If you haven’t met her, then you and I are in good company. I’ve actually never met her, either.
Now this is sort of complicated. Maggie Delaney is my mother. But no—she isn’t my mother. My mother is Carol Jarboe—who sometimes comes to my home wearing Maggie’s clothes, kisses me and my husband and my babies quickly before running upstairs to wash all that dirt off, then come back downstairs the lady I have known my whole life as Mommy.
But it occurred to me recently that maybe—just as I know of Maggie, but haven’t met her—maybe this woman I call “mom” is just as unknown to me. Not because I haven’t met her (obviously) but perhaps because my own naivete and self-centeredness has simply caused me to see her through a darkened lens. Like the child in that touching Mothers Day video, I have always seen her through the frame of my own life.
Let me explain.
Last week I was standing in the kitchen, cooking lunch for the family and reading this article on the growth of the homeschooling movement. According to research, the number of homeschoolers in the US has increased by 75% since 1999. (Aha! I think to myself.) Currently, 4% of the population teaches their children at home.
Woah, woah, woah. My kitchen and everything in it came to a screeching halt. 4%? That’s it?
Upon reflecting, it does of course make sense that the number would be small, but since I was raised in the homeschooling community and am still mostly surrounded by it, I never really considered how rare it actually is. And if the number of homeschoolers reaching 4% of the population is considered an “uprising”, then what must it have been twenty-something-odd years ago when my own mother took it upon herself to pull us out of our private school and teach us at home?
Suddenly I was doing a double-take at my memory of Mom teaching us the three R’s in our living-room-turned-schoolroom and it’s like I had suddenly realized she’s wearing brass knuckles and a leather jacket. Because taking on homeschooling when hardly anyone you know does it, when your family isn’t supportive, when there’s no blogs and no Pinterest and hardly even curriculum fairs because there’s only, like, three different ones to choose from anyway is NOT FOR WIMPY PEOPLE.
I would use a word right now, but because my Mama raised me better I’ll just say “bad-backside” instead. It’s pretty BAD-BACKSIDE.
Once my perspective shifted, I couldn’t stop it. When you grow up in a particular environment, you can’t help but take it for granted because it’s all you’ve known. But I could see now that things I considered normal or even commonplace were hardly that. Oh, I’ve known for a long time that Mom was different. Don’t get me wrong. But now I get it—I really get it. I get what she did.

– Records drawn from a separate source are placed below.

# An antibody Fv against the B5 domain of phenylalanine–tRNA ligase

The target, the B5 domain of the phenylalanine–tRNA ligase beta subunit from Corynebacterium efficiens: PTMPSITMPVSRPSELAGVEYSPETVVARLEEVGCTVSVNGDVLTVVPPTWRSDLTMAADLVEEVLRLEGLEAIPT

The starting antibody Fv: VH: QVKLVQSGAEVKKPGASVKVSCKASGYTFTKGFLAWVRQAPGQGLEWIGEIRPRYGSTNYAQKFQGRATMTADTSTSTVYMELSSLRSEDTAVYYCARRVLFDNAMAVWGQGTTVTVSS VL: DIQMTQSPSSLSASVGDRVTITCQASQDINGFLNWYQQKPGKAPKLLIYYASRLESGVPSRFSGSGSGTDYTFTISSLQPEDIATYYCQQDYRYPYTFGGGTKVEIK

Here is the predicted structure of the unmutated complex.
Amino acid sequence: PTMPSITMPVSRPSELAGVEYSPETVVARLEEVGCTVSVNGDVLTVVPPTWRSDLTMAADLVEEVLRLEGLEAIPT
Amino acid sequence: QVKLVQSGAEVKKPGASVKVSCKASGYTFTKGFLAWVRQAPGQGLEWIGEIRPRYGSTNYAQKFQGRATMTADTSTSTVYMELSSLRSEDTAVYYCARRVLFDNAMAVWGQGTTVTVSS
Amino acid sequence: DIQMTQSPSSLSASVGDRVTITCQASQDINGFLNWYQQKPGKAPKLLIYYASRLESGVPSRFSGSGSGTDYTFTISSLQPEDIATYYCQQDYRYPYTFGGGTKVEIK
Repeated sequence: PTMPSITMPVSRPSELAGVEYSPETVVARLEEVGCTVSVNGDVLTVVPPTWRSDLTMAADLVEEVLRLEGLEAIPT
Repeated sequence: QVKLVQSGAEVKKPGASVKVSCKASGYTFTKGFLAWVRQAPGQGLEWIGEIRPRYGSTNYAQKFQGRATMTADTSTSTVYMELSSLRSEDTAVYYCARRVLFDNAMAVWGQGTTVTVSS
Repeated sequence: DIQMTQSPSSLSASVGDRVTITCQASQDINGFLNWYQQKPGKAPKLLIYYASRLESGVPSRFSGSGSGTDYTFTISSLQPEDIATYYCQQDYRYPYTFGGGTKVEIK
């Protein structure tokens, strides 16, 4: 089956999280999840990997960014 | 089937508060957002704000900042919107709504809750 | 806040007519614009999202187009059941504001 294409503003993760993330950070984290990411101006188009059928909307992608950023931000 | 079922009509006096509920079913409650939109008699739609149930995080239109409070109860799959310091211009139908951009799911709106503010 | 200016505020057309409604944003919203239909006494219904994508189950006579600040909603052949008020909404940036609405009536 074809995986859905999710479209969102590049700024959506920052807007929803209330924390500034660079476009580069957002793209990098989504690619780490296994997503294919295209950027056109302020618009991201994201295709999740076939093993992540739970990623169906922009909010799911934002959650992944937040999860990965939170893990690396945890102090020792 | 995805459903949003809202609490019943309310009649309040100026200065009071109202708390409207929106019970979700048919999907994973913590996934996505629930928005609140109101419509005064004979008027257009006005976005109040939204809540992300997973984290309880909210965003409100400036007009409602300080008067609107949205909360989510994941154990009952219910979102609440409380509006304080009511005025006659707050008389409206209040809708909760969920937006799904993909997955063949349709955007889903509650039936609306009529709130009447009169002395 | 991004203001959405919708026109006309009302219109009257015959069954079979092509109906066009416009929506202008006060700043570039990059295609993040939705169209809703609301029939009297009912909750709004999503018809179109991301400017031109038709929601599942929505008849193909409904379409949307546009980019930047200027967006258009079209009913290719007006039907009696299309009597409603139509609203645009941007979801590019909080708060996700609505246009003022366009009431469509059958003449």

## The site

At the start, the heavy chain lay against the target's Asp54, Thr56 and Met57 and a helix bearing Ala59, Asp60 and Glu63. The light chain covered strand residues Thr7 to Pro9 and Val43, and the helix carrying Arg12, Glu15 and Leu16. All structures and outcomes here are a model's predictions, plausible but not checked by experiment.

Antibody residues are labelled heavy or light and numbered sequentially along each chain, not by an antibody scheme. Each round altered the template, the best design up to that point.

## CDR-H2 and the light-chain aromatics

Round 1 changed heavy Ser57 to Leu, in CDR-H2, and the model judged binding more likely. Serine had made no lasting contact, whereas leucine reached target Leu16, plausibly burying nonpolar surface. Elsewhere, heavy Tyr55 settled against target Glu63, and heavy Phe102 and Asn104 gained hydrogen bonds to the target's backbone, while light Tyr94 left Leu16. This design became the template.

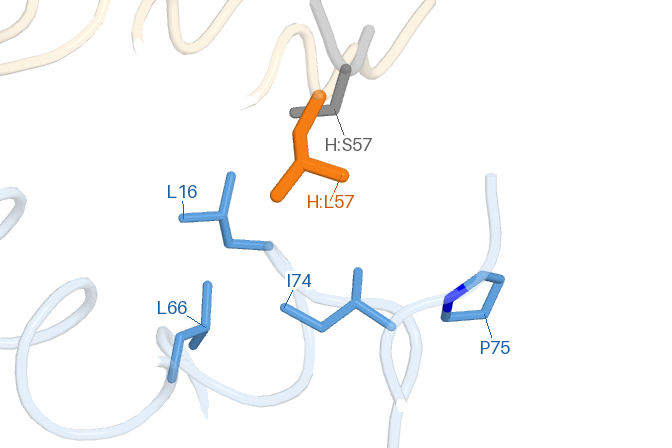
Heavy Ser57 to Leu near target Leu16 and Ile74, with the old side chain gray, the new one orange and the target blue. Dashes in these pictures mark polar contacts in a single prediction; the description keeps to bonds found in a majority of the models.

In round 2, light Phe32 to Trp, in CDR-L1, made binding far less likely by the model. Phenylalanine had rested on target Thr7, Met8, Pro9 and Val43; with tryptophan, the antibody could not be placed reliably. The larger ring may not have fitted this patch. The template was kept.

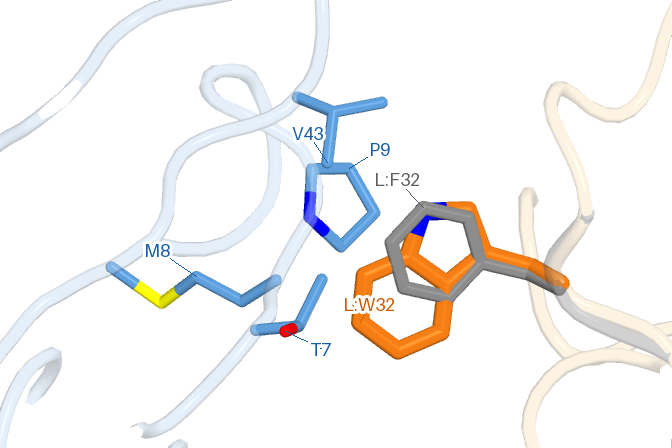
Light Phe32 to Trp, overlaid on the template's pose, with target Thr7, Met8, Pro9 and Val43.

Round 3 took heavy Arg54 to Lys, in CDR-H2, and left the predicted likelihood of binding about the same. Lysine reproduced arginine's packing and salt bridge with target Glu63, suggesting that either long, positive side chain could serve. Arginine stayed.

When my sister and I were babies, she memorized a poem a week to recite to us. (Even today, when I read “The Willow Cats” to Elder Muse, it’s her voice I hear.) She went back to school to finish her degree so she could quit her job to stay home and teach us. She also ran the farm during the day while Dad was working full-time. She taught us the classics and exposed us to Music, real Music, the kind you can sink your teeth into and set your clock by, not “Devil Music” (that one is for you, you know who you are.) She taught us to swing dance in the living room with the green carpet and showed me how to make fried chicken. She drove me to ballet when I wanted to become a Prima Ballerina; later she drove me all over God’s green Earth to find a college with the major I wanted. Also, she once broke up a fight outside a mall when no one else would intervene. I’m telling you.
All this time my mom was a ROCKSTAR for crying out loud, and I didn’t even realize it because it was my “normal.”
Someone asked me recently what I had gleaned from my homeschooling experience and I didn’t answer because the answer was “EVERYTHING.” And that sounds like a cop-out answer, but it’s true. For me, there is no line between what schooling was and what it wasn’t our home life was our school life was our work life and Mom made it her priority and without it I wouldn’t be the person I am.
And right there in my kitchen, I had to laugh, because all of a sudden I remembered Maggie and I realized I knew her all along, that cheery, wild woman who overcame devastating hardships for the education and betterment of those around her. She’s my mother. And I love her.